Высокий, как жердь, узкоплечий, с громадным крючковатым носом, из которого пучками торчал волос, Поликоло с апломбом произнёс:
— О великий Государь, по научном исследовании вашего недуга пришёл я к мысли, что эта болезнь есть анасакра — подкожная водянка. Какие есть признаки оной? К вечеру опухоль увеличивается, а к утру она убывает, восходя к голове. При сём жилобиение становится частым и неровным, открывается запор на низ, лицо бледнеет…
Пётр гневно раздул ноздри, лягнул здоровой ногой:
— «Жилобиение, жилобиение»! Ты, лекарь, дело говори: как недуг облегчить, ведь ночей не сплю. Иоанн Васильевич тебя давно бы сжёг, а я зело мучаюсь, тебя терплю.
Поликоло продолжал держать фасон, важно произнёс:
— Осмелюсь рекомендовать Вашему Величеству новейшее достижение науки: два раза в день следует применять кремортартар до одной унции, сладкую ртуть и летучий селитряный спирт.
В разговор встрял новый патриарх Адриян, крошечного роста муж с благостным взором и слабым голосом:
— Аз недоумеваю, свет Государь, отчего ты не ищешь спасения от болезней в сердечной молитве? Полезней всякого лекарства, — патриарх покосился на Поликоло, — съездить в Троицкую лавру и со смирением и надеждой приложиться к святым мощам. Многим помогало чудесным исцелением, поможет и тебе.

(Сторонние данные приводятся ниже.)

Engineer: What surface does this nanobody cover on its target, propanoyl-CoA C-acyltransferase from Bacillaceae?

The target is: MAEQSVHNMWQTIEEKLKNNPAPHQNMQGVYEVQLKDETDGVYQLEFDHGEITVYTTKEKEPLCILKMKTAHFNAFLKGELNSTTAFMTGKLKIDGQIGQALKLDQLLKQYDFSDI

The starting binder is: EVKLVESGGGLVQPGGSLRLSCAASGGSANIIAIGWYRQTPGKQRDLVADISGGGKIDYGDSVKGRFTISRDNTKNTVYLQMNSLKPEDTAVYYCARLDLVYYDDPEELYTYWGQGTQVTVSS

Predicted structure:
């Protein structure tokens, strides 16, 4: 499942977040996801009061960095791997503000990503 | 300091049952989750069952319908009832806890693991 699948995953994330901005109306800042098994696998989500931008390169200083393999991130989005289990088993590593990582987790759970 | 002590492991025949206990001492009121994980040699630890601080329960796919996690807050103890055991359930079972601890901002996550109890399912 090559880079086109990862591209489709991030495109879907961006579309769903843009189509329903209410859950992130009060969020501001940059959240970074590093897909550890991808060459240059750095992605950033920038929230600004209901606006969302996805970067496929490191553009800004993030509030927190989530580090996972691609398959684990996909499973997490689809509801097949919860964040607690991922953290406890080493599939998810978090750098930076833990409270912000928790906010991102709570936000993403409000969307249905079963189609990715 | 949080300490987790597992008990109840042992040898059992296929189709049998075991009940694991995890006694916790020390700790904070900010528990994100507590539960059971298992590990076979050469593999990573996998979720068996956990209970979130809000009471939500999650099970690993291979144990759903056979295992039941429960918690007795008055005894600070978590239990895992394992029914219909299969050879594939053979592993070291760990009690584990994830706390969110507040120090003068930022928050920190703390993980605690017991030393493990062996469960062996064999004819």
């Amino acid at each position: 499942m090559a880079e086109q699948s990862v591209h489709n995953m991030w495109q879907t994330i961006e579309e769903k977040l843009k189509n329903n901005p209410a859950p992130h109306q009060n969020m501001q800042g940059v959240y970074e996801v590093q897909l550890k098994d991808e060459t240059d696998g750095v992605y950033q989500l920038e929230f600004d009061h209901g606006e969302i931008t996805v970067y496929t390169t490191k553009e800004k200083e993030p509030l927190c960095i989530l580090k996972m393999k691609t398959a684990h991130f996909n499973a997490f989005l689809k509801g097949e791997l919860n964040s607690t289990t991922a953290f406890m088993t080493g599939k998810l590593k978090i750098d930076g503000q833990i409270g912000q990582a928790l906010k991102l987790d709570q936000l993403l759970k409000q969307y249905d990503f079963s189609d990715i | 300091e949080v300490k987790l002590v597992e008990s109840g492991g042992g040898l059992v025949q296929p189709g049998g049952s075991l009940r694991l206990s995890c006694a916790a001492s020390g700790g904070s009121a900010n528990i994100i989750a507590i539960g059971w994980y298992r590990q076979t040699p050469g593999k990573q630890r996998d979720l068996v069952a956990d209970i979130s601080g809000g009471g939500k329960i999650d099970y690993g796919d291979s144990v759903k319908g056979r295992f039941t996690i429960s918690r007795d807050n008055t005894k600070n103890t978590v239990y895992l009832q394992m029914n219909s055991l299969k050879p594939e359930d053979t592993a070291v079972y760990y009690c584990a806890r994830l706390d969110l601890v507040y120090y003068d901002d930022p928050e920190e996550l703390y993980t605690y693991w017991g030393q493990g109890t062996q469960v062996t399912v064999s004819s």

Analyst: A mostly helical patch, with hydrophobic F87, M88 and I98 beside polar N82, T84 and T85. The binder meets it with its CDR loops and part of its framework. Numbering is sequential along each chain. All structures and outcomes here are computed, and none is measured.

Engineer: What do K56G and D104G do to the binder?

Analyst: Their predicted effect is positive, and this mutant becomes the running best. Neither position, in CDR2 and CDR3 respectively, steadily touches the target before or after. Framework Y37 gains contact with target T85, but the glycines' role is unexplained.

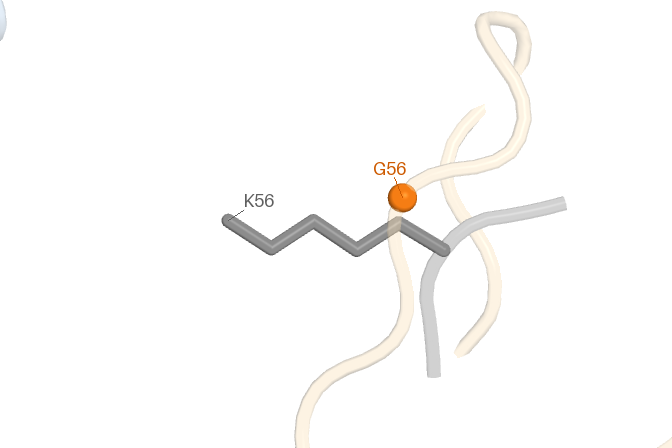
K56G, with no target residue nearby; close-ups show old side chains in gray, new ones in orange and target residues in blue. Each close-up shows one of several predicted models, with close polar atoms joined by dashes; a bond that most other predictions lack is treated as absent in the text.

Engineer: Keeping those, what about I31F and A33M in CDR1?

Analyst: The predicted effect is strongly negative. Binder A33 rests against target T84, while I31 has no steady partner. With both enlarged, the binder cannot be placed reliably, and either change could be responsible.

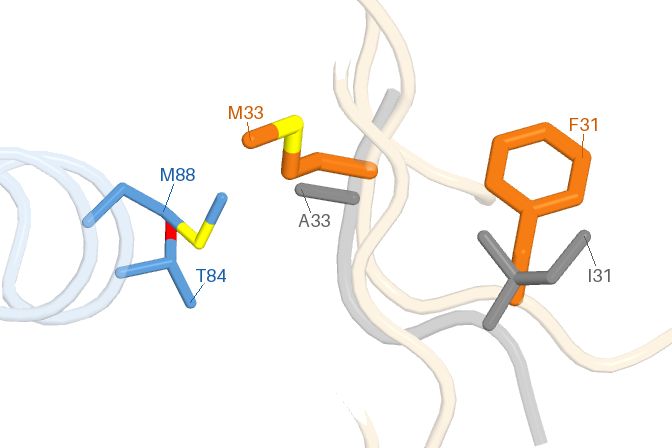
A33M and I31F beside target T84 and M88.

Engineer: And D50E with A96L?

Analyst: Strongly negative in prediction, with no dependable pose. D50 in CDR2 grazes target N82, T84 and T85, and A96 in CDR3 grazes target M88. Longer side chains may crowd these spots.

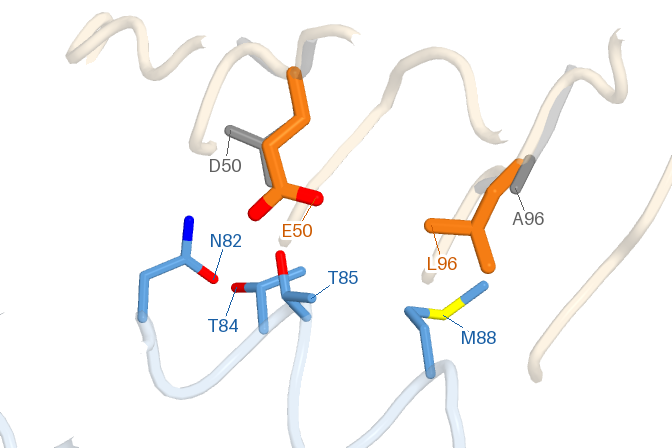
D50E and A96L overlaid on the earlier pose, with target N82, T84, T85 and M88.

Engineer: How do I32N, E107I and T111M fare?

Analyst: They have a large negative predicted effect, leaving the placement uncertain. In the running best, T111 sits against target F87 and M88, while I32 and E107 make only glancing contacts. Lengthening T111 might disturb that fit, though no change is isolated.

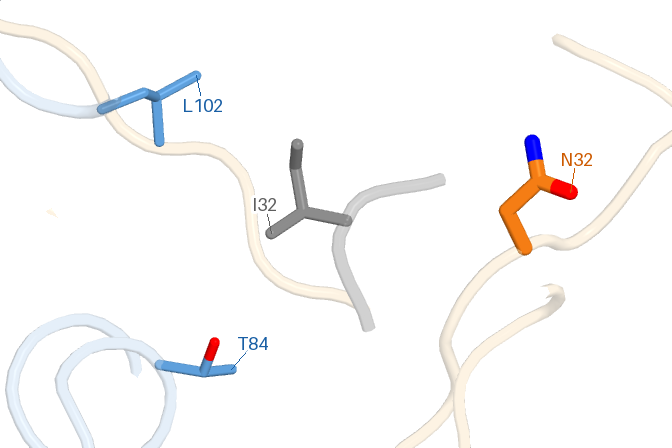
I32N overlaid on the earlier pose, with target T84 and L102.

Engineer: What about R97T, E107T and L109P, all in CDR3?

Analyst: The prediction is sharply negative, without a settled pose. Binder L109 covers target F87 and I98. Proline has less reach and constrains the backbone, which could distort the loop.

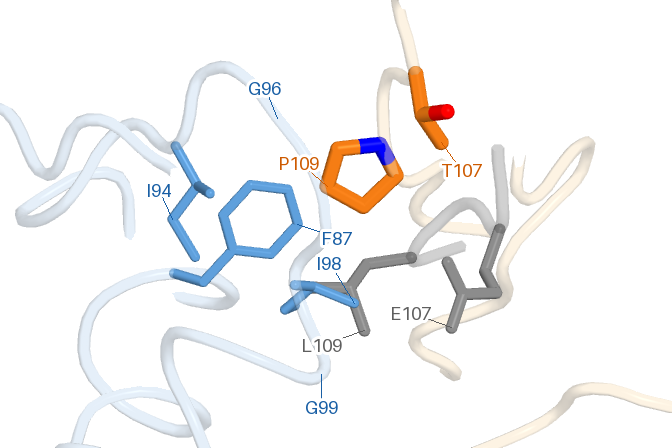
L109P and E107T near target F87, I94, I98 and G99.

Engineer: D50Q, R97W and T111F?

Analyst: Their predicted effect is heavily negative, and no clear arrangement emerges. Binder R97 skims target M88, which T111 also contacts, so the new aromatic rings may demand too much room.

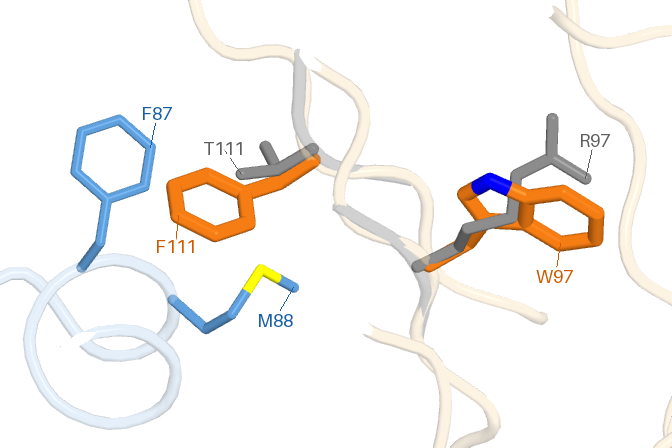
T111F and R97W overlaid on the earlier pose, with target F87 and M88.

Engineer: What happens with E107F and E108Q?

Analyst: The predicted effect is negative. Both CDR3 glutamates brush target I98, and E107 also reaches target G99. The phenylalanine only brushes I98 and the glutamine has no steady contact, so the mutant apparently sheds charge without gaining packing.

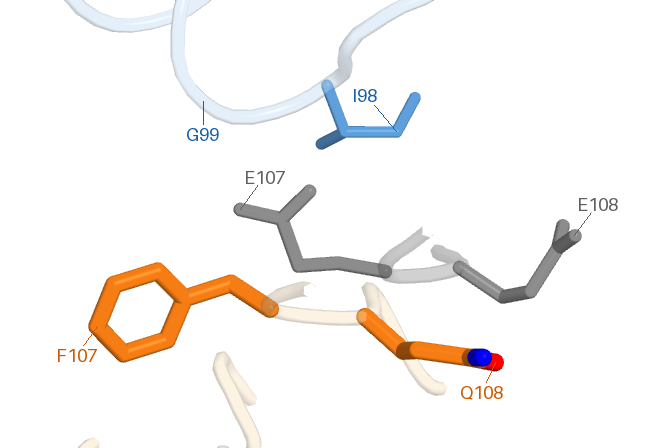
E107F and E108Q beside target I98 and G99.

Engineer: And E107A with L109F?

Пётр хотел было отговориться занятостью, да тут неуместно вылез Никита Зотов, в прошлом учитель Государя, а теперь думный дьяк:
— Куда же тебе. Государь, в болезни да по морозу? К тому ж на Ярославской дороге орудует шайка разбойницы Маруськи: ни солдат, ни стрельцов не боится, нападает на все богатые поезда.
Эти слова лишь подзадорили молодого Государя. Пётр округлил глаза на думного дьяка Ромодановского, жесткого, до чужой боли не чувствительного:
— Федор Юрьевич, и на тебя уже нельзя положиться? Почему попущаешь разбойникам? Уже меня, Государя, ими стращают!
Ромодановский, одернув на себе новомодный короткий кафтан и политично присев ногами, обутыми в белые чулки, отозвался:
— Посылал, батюшка, роту солдат. Так эта Маруська завела их на незамерзнувшие болота, там они все и сгинули. Но нынче же отправлю две роты преображенцев.
— Даю тебе сроку пять дён, а на шестой отправляюсь на богомолье с дарами (Адриян низко склонил голову) и с обычной свитой — шесть солдат.
Пётр всё-таки верил в целительность святых мощей, а насчет солдат соврал: про себя решил, что охрану увеличит вдвое.
«Не помешает, хотя напасть никто не рискнет!» — решил он — и ошибся.
Царский поезд
Неделю гонялся Ромодановский за разбойницей Маруськой. Солдаты пообмораживали себе щёки и носы, руки и ноги, облазили все лесные чащобы. Поймали лишь пятерых беглых крестьян, которые признались, что «сами то ж за Маруськой бегали», желая присоединиться к грозной разбойнице.